夜已深沉…钩月与残星从阴森云影里杀出刀锋般的寒光烁烁!
阮秋挪动轻柔的脚步,缓缓走向倚窗而立的戚风云…
“记得萧山说…我是无法被看穿参透的…谜一样的男子!如今…我已向你打开了被戚家收养前那近六年的痛苦光阴!这段风云往事…你…作何感想?!”
无言的沉默,于静室流转…好久…好久…
“这么晚了不知回去…电话也不接…”罗丰进了门,惊见月光下,幽室里,一双旧时恋人默默相视而立,中间似隔着千山万水…
“这是做什么?!”霎时,酸楚怨气囊满胸口!这…算什么?!罗丰暗自神伤…如同本想捉奸在床的道德讨伐者非但没能人赃并获,反而,撞见明明早已输掉现实却仍不肯从灵魂里罢休的帕拉图爱情…有时候,有些事,就是如此!会因表面上的无懈可击而更痛恨骨子里的暗度陈仓!看来…连道德都无从讨伐的精神出轨…的确高明而狡猾、够阴够狠!
“我…赶着回罗利…”没有惊慌、没有心虚、更没哪怕只言片语的宽慰与解释…阮秋匆匆离去…于淡而冷冽的月光下,她…美若仙子!

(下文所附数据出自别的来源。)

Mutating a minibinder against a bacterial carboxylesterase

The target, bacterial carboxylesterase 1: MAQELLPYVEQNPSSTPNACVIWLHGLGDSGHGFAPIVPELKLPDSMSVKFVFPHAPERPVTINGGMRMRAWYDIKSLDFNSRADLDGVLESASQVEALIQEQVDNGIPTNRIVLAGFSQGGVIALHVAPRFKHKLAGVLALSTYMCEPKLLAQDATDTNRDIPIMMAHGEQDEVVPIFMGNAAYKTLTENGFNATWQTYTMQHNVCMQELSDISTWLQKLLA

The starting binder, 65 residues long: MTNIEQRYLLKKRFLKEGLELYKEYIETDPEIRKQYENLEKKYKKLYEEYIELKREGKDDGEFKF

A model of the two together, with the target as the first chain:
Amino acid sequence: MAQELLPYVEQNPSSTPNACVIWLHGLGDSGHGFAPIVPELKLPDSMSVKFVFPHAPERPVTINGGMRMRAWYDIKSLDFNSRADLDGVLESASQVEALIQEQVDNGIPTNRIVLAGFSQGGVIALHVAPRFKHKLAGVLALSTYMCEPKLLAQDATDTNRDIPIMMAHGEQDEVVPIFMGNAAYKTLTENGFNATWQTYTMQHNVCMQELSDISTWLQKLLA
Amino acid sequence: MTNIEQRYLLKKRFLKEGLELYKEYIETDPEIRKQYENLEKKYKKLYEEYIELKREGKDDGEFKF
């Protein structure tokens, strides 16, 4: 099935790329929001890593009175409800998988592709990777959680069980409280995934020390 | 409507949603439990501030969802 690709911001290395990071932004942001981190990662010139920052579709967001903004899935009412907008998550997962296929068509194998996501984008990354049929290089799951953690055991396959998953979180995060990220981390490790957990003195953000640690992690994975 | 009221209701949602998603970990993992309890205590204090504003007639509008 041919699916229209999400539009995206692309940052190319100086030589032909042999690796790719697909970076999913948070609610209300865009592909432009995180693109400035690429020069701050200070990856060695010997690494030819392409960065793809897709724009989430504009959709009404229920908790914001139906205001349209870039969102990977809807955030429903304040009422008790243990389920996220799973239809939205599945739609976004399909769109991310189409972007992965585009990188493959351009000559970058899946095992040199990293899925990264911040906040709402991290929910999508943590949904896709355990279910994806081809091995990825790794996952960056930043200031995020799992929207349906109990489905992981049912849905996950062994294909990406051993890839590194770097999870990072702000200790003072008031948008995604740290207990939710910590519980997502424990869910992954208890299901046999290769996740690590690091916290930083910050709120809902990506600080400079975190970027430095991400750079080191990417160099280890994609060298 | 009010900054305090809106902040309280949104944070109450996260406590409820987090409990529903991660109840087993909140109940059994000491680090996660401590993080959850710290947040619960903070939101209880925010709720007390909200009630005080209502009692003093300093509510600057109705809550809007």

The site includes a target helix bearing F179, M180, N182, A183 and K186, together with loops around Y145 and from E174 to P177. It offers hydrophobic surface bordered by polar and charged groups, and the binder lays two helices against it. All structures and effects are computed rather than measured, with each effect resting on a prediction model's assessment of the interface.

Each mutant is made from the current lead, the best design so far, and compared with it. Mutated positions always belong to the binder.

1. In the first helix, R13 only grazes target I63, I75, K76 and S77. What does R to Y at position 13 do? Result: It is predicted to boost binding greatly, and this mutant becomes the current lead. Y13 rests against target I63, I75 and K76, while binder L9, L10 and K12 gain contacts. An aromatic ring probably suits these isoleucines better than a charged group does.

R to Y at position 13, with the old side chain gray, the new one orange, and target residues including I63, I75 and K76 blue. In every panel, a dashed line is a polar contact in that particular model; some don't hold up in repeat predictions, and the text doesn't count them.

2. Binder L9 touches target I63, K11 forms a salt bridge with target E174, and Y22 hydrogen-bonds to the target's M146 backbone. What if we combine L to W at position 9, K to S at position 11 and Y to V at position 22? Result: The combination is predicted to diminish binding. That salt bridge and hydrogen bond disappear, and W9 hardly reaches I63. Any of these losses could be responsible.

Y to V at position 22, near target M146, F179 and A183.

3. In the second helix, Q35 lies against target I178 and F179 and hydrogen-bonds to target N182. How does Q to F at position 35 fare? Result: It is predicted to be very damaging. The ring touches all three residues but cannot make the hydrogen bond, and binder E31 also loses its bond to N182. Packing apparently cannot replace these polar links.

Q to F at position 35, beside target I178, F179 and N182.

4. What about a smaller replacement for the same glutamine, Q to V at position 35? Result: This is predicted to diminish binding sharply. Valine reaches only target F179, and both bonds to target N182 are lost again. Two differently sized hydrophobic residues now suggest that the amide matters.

“哥…你呢?!也准备若她那般…酷酷拽拽地滚吗?!”美人驾驭的古董车渐远了…立在窗边的罗丰收回向外探伸延展的修长身子与缠绵眸光,转脸细细打量身侧的戚风云…
“我…仍爱她…未来,希望她能去阳光明媚的地方,找个值得的好男人,生一双可爱的儿女,幸福地度过余生…仅此而已!”戚风云迎着罗丰略带奚落、嫉恨与挑衅的眸光,道出这番衷肠,便扭身走了出去…带着惯常的、无人能及的儒雅风范!
“娘…别总是睡…”次日,接近正午,陈嫣从旧时梦魇中挣扎着醒来,惊见朝思暮想的阮秋已在眼前…心上怦然涌起无限幸福的暖意!

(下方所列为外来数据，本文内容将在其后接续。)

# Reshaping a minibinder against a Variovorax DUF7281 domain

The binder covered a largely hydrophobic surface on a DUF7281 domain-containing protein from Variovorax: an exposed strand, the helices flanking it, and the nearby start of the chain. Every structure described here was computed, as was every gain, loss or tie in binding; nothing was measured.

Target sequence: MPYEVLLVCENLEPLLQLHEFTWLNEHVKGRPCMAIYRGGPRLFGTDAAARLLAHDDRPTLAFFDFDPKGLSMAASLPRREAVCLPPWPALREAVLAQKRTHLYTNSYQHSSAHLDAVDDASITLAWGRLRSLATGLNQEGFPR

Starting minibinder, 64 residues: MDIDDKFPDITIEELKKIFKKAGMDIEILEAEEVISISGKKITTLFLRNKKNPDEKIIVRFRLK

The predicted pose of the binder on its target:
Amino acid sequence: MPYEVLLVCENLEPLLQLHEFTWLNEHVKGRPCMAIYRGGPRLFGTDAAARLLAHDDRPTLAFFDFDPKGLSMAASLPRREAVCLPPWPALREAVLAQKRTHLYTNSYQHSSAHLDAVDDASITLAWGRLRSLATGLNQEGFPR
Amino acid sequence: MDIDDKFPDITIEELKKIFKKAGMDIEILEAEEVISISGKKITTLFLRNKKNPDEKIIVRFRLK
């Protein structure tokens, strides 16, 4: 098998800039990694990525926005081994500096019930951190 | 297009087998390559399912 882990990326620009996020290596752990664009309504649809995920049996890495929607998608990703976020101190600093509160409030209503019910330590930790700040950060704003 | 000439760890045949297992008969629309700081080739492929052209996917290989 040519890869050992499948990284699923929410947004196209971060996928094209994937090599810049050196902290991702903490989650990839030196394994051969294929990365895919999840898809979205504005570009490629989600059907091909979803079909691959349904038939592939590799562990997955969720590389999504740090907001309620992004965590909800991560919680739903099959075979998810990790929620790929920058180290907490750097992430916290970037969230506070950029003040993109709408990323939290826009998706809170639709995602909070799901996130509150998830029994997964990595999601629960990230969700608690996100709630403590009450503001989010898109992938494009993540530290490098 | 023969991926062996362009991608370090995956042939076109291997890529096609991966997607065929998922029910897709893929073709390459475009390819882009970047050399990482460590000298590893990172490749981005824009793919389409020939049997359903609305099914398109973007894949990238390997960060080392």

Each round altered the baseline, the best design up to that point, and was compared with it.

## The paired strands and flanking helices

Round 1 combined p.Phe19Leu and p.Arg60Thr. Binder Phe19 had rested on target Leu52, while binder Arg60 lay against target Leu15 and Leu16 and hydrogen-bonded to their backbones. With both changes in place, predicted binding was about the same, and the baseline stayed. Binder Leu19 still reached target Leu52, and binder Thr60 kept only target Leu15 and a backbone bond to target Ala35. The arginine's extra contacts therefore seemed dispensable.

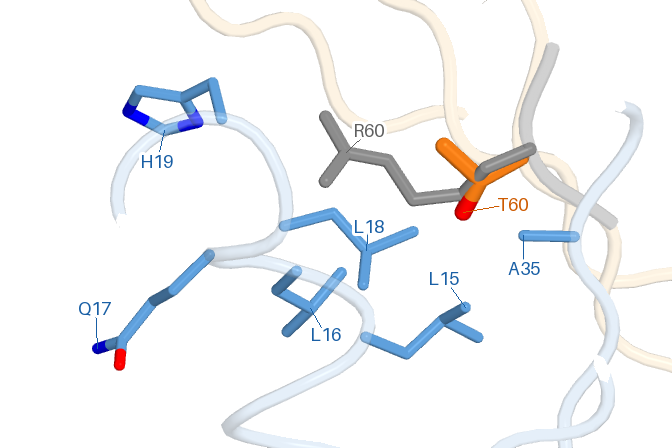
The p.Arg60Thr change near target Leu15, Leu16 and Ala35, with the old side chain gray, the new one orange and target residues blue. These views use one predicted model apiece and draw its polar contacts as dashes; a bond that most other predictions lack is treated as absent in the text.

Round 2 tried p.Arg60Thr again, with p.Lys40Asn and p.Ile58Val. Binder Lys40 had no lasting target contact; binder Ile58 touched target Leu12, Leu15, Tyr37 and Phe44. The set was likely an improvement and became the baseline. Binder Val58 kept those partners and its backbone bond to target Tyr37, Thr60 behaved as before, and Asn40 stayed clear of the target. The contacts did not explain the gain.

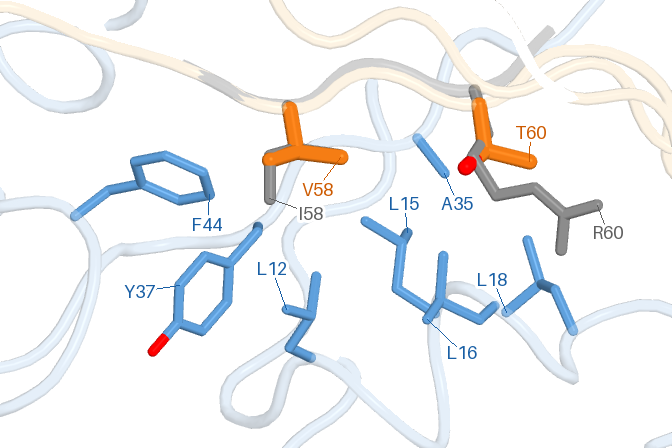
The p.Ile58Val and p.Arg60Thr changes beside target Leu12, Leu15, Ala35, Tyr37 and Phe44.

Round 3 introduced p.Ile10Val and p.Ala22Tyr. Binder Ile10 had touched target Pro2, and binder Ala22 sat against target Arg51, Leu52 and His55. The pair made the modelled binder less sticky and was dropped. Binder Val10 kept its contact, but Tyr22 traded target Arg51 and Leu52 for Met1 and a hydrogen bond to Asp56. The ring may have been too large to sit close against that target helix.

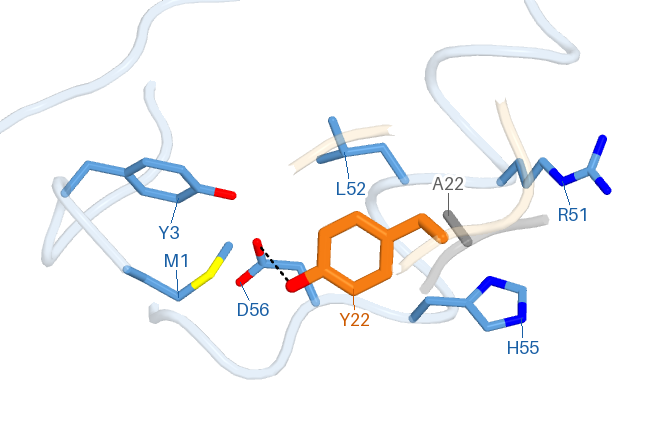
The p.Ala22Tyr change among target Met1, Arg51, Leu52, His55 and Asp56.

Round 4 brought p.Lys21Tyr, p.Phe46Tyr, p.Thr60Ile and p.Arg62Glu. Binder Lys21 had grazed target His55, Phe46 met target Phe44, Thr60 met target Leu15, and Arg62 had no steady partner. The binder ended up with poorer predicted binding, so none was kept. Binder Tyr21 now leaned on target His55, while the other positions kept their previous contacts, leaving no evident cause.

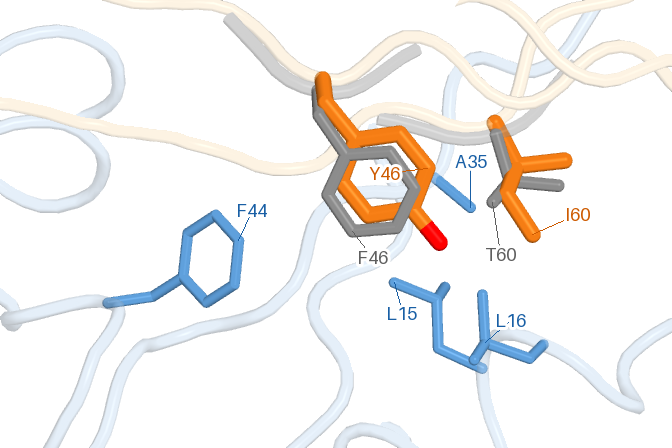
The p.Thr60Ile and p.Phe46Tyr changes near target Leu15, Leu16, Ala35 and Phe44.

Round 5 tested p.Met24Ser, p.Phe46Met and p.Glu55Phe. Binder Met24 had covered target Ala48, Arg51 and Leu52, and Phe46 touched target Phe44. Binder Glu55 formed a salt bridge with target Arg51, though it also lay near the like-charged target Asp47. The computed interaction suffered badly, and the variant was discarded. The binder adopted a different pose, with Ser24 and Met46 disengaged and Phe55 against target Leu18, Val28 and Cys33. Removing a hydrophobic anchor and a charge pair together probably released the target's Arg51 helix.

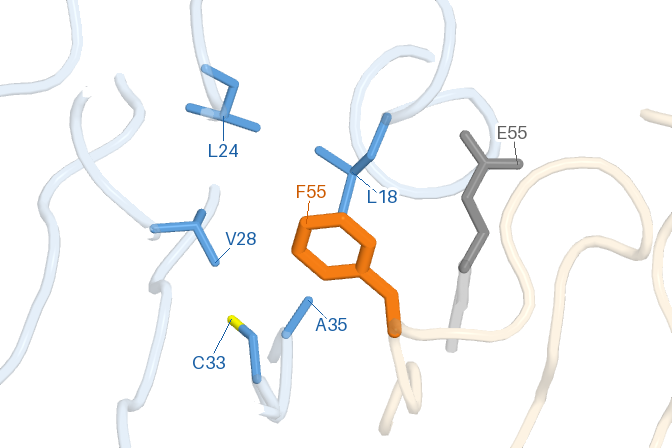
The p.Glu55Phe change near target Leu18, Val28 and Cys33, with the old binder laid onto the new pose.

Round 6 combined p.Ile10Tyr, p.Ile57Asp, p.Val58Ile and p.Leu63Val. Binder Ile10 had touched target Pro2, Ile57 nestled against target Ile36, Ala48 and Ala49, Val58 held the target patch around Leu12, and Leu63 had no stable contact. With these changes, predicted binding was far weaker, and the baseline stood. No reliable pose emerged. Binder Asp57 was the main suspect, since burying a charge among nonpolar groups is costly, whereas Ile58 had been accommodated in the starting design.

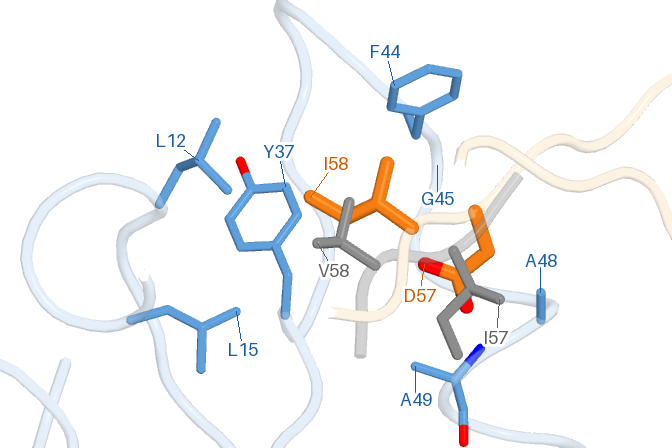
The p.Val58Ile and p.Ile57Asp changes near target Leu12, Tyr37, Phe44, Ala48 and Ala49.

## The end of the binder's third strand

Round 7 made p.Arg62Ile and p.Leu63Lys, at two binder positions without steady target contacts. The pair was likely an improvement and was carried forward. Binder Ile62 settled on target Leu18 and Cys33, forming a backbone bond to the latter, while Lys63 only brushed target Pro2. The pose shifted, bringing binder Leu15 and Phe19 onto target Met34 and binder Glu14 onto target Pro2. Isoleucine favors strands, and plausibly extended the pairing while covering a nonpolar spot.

“您的脚心有个陈年鸡眼…如今不知怎的感染了,且内里积存了很多脓液…我已趁您熟睡时帮您清理好了…”阮秋伸出纤手,以似水柔情捋顺陈嫣稀疏而凌乱的发丝…“娘…您又添白发了…我帮您染染可好?”
“娘哪还有那种闲情…”陈嫣笑了,虽是极不露痕迹的浅笑,却也是很久未见的了…向云音端着一碗软糯的红豆粥,愣在门口,呆望着婆婆艰难坐起,与阮秋亲昵依偎着,喃喃细语…直至丰腴的肩膀酸楚起来,端着托盘的手几乎要撑不住了,她方醒过神,凌乱地进了门…

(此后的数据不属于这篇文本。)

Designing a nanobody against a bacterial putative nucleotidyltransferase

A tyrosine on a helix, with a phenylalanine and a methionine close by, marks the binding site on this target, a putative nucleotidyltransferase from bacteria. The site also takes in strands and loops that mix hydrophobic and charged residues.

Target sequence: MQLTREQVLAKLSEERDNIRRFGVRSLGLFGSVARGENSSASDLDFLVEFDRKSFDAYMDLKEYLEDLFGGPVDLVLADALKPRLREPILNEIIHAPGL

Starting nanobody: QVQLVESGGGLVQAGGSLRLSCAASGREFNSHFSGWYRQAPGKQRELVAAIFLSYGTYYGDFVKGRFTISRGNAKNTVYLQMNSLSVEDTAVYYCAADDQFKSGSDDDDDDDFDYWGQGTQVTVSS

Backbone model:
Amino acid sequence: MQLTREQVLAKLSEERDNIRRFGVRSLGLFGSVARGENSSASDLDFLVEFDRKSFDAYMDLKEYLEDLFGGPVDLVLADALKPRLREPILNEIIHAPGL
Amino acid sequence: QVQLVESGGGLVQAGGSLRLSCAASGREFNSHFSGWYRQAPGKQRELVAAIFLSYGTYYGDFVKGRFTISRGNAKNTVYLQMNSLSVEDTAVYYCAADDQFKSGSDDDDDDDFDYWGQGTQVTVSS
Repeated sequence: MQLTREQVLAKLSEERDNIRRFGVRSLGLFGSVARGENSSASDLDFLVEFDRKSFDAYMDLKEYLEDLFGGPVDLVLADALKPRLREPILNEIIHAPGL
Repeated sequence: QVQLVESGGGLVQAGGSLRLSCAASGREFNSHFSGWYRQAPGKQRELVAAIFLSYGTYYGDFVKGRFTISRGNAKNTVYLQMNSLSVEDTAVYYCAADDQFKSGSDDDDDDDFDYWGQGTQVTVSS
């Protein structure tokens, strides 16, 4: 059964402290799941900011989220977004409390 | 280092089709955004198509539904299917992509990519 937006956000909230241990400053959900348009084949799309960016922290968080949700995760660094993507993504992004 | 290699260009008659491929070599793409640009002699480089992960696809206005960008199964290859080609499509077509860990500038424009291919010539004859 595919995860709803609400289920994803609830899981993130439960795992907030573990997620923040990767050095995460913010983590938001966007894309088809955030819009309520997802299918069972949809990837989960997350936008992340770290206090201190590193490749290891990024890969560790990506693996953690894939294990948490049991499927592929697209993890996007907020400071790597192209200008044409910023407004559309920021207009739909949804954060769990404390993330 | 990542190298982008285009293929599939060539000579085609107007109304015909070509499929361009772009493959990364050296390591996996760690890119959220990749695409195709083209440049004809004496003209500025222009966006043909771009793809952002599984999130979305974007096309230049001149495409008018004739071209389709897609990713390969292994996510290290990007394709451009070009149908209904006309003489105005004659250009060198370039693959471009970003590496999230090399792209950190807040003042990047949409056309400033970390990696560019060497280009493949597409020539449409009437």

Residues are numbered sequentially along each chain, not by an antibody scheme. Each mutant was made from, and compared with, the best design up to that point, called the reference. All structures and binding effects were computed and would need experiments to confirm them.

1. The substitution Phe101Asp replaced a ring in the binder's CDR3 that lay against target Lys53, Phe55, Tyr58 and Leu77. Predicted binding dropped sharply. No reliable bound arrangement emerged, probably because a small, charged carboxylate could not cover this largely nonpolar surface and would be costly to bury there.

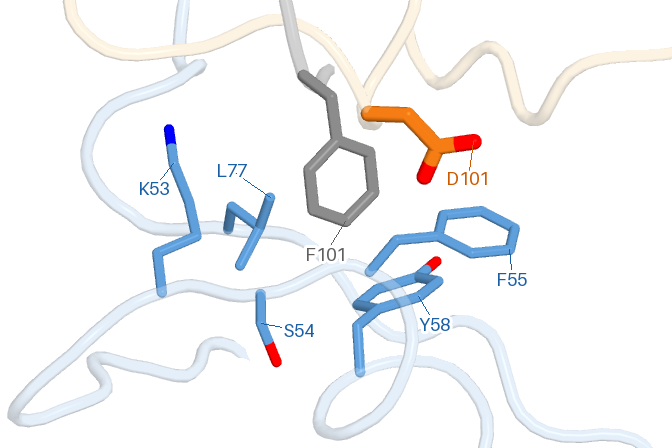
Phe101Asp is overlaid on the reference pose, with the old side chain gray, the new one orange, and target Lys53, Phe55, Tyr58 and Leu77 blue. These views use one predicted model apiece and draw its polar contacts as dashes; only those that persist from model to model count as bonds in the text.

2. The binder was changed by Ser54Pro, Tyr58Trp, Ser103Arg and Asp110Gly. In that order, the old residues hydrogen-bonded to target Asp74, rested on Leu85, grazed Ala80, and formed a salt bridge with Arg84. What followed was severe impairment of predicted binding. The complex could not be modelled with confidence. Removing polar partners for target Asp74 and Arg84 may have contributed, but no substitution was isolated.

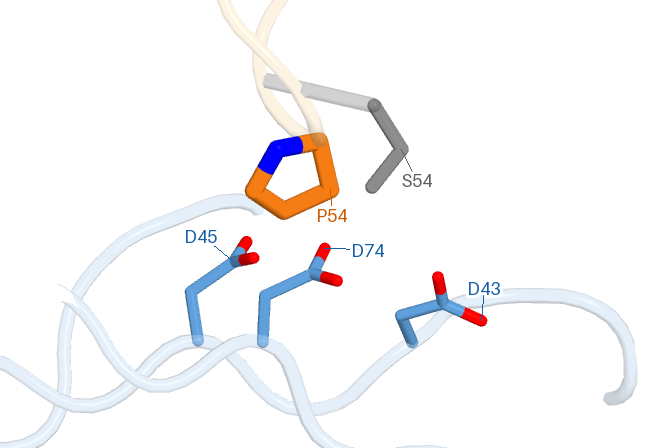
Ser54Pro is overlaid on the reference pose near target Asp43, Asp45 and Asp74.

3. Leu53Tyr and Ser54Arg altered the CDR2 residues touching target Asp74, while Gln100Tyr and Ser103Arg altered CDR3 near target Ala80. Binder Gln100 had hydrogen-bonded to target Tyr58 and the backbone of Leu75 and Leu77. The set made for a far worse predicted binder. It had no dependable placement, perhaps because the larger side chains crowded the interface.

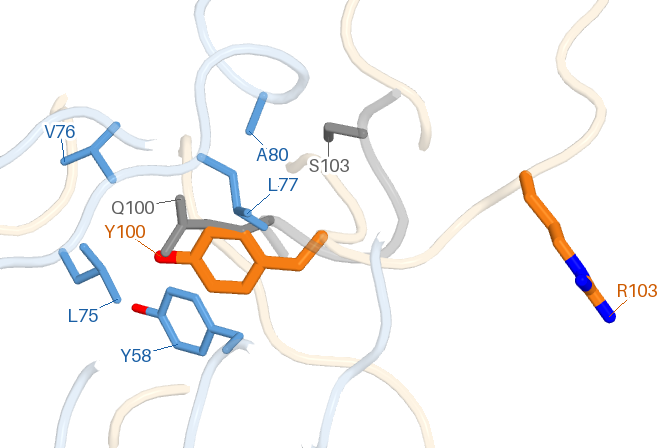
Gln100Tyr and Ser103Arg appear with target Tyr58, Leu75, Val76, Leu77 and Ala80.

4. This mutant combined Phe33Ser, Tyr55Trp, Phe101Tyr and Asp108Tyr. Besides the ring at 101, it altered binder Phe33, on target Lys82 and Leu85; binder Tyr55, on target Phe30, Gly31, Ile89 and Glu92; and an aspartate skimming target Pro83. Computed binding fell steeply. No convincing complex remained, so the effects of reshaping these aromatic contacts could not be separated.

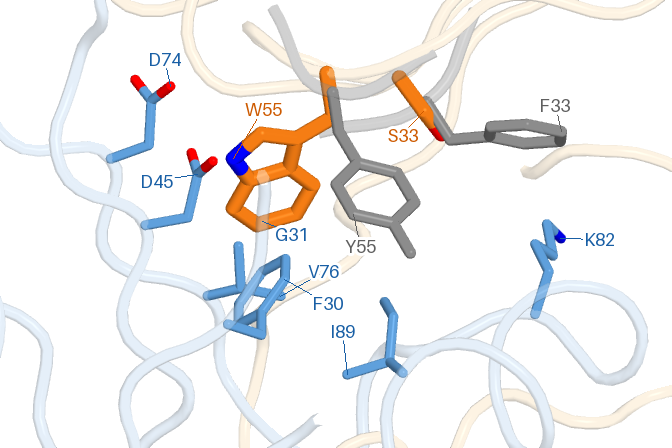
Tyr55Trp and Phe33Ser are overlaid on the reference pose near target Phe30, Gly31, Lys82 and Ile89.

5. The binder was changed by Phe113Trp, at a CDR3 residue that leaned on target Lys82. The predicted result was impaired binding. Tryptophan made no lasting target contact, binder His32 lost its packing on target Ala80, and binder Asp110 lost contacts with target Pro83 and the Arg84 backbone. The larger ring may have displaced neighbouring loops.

“娘…喝口粥吧…”她清了清酸涩的嗓子,温纯地笑道,“秋儿…还是你心思细腻…竟一下子就找到娘不爱下床的症结…且还做了妥帖的处置…足见我是极无用的…刚刚连看都不敢看呢…”
此时,屋子里安静下来…软糯的风从虚掩的窗滑了进来…虽仍是春天,然而罗利已是格外柔暖了…
“儿媳妇…怎么总是说自己无用呢?”转而,陈嫣柔声应道,“况且…若都觉得你无用的话…你公公和你丈夫会撇下病弱的我和年幼的泽儿,去尔湾那么久吗…”这声音虽是如常那般极轻极淡的,然而入了云音的耳与心,却是格外通透的!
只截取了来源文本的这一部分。